FIG. 1 is a schematic sectional view showing a semiconductor mounting form using a lead frame according to a first embodiment of the present invention.

FIG. 2 is a schematic sectional view showing a semiconductor mounting form using a lead frame according to a second embodiment of the present invention.

FIG. 3 is a schematic sectional view showing a semiconductor mounting form using a lead frame according to a third embodiment of the present invention.

FIG. 4 is a diagram showing the adhesion of various alloys to a sealing resin (horizontal axis: oxidation treatment time (minutes), vertical axis: shear strength (N / mm ² )).

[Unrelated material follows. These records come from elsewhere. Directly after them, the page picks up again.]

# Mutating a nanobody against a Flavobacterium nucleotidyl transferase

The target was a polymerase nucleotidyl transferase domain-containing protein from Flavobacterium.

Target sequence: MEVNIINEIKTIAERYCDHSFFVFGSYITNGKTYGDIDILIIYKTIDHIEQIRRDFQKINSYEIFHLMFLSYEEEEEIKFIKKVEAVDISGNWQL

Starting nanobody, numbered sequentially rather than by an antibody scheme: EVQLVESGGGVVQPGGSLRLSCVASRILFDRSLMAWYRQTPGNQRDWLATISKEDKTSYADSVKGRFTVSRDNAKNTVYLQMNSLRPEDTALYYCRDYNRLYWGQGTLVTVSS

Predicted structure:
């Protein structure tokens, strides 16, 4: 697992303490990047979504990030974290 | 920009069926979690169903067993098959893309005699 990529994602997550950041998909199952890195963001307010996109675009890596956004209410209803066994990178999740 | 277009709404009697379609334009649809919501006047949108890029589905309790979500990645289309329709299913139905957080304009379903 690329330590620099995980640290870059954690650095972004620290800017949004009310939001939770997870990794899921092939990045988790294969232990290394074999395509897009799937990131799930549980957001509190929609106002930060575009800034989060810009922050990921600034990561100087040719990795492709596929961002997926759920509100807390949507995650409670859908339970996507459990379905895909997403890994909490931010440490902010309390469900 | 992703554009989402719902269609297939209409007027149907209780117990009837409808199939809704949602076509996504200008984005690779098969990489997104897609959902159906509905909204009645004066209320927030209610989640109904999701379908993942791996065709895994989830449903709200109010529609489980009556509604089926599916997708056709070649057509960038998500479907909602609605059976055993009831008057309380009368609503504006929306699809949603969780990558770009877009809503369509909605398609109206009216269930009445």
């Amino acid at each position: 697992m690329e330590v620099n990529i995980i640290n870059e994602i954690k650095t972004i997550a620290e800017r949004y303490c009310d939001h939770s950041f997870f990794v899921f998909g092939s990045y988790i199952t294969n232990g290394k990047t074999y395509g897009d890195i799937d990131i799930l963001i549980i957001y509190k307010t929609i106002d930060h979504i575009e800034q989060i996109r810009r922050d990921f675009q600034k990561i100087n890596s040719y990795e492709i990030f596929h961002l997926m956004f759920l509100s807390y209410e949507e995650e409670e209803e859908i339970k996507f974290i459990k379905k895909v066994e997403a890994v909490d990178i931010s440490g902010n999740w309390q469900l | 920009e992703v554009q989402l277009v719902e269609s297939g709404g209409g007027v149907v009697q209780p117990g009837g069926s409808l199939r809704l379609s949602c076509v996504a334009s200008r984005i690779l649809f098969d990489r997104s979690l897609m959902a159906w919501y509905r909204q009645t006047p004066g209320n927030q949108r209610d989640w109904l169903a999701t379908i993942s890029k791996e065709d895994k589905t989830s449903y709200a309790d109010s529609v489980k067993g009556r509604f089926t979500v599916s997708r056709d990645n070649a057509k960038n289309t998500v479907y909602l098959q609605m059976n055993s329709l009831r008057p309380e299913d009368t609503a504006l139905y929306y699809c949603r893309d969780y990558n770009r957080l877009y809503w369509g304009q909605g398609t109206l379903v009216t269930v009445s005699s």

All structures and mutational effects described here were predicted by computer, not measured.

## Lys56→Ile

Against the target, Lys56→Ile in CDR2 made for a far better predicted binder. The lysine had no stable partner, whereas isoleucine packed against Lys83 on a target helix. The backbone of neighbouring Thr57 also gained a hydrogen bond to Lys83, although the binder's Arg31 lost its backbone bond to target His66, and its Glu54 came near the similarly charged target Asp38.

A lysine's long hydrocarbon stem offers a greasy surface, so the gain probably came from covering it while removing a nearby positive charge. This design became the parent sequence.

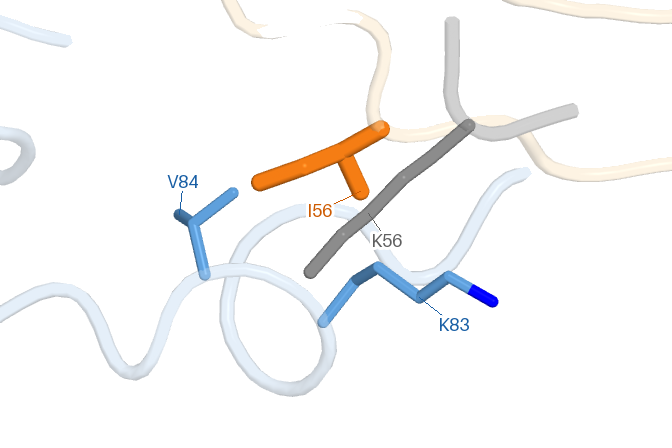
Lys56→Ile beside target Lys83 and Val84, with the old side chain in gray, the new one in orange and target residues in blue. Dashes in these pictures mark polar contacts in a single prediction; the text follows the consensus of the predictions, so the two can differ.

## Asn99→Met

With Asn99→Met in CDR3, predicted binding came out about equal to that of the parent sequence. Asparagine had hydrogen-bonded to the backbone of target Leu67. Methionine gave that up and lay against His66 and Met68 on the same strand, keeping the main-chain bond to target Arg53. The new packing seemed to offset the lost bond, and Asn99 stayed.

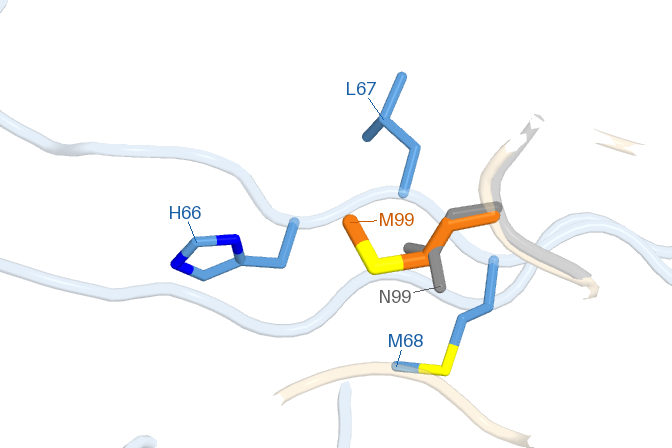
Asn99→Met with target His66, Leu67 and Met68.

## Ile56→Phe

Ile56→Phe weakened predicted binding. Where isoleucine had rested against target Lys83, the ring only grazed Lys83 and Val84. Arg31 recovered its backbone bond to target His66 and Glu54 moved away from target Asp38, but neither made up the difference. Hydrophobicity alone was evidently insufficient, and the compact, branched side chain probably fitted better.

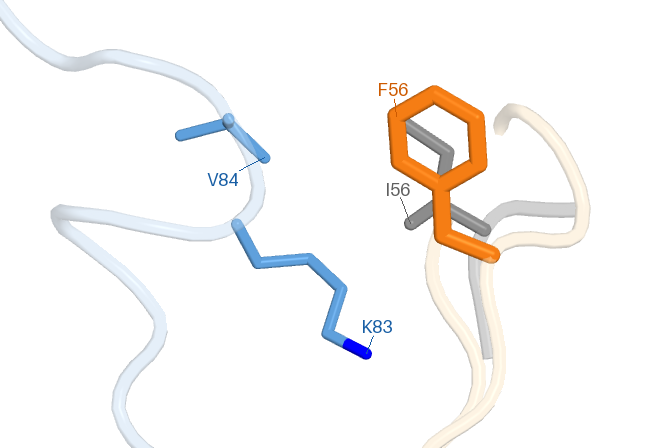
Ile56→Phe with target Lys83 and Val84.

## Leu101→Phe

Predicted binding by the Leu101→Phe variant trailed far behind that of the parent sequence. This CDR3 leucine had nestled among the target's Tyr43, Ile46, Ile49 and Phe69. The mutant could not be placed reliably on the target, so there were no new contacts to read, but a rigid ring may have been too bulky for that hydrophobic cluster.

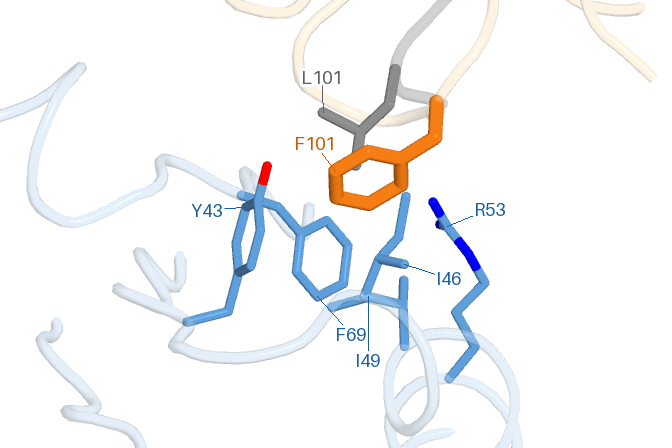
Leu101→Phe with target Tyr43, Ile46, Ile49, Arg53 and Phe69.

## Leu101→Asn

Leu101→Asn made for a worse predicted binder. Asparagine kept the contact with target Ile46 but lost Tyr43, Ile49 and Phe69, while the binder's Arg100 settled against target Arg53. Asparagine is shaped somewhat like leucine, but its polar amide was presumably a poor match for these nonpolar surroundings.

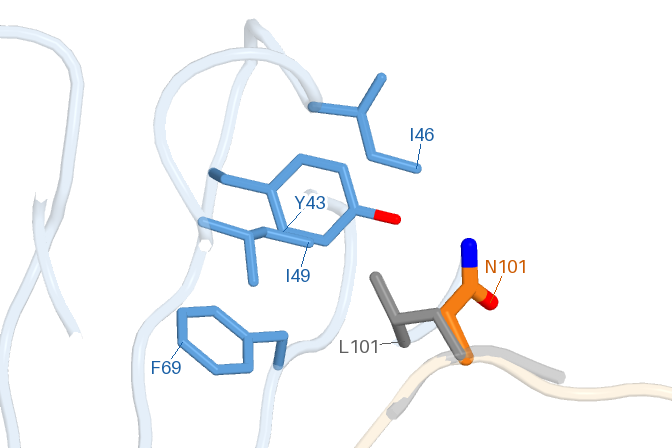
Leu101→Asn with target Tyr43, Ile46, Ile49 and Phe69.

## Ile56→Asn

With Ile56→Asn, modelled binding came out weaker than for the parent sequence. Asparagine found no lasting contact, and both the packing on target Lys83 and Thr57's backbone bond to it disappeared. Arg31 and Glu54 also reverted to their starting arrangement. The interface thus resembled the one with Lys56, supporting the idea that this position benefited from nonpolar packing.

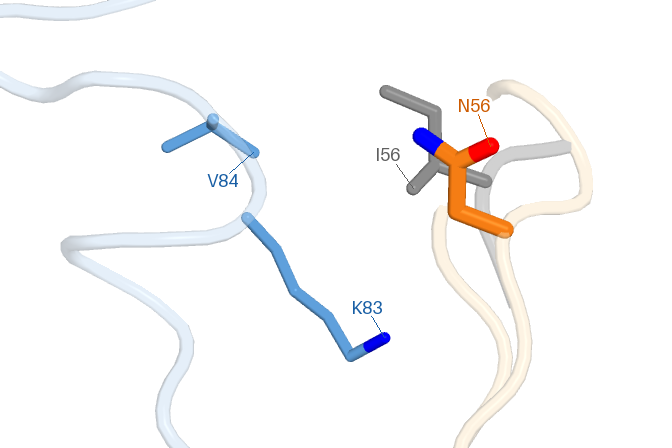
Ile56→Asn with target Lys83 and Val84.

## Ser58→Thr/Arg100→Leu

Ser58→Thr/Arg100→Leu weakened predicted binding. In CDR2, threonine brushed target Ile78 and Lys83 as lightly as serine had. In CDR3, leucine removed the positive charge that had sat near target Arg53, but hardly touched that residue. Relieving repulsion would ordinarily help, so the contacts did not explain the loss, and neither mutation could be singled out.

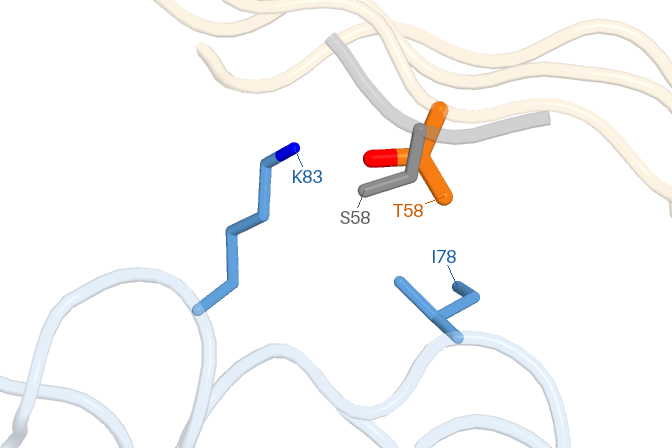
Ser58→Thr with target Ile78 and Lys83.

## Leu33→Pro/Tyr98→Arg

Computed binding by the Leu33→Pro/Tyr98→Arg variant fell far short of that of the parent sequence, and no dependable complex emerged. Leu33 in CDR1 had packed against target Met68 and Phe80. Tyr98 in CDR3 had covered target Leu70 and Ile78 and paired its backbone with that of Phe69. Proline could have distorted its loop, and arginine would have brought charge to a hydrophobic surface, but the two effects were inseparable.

FIG. 5 is a graph showing the Z to the adhesion of the CnZn alloy to the sealing resin.
Diagram showing influence of n content (horizontal axis: Zn content (wt
%), Vertical axis: shear strength (N / mm ² )).

[Explanation of symbols]

1,21: semiconductor device 21: MPU device 2,12,22: Tab part 3,13,23: Inner lead 4,14,24: Outer leads 5,15,25: Au wire 6, 16, 26: Pd plating layer 7, 17, 27: (sealing) epoxy resin 8, 18, 28: sealed body

─────────────────────────────────────────────────── ─── Continuation of the front page (56) Reference JP-A-9-199655 (JP, A) JP-A-4-162556 (JP, A) JP-A 62-141747 (JP, A) JP-A 63- 304654 (JP, A) (58) Fields investigated (Int.Cl. ⁷ , DB name) H01L 23/50

Claims (2)

(57) [Claims] 1. A tab portion for mounting a semiconductor device,
The semiconductor device on the tab portion is provided with a lead portion electrically connected on one end side to the semiconductor device on the tab portion, and is made of Pd or Pd alloy.
In the covered lead frame, the tab portion is made of a Cu—Zn alloy containing Zn in a range of 3 wt% to 40 wt%, and at least a part of the back surface of the tab portion is made of Pd or Pd alloy.
Of the Cu--Zn based alloy surface is exposed.
Lead frame, characterized in that it has issued. 2. The lead frame, wherein the lead portion is made of a metal material having a composition different from that of the tab portion.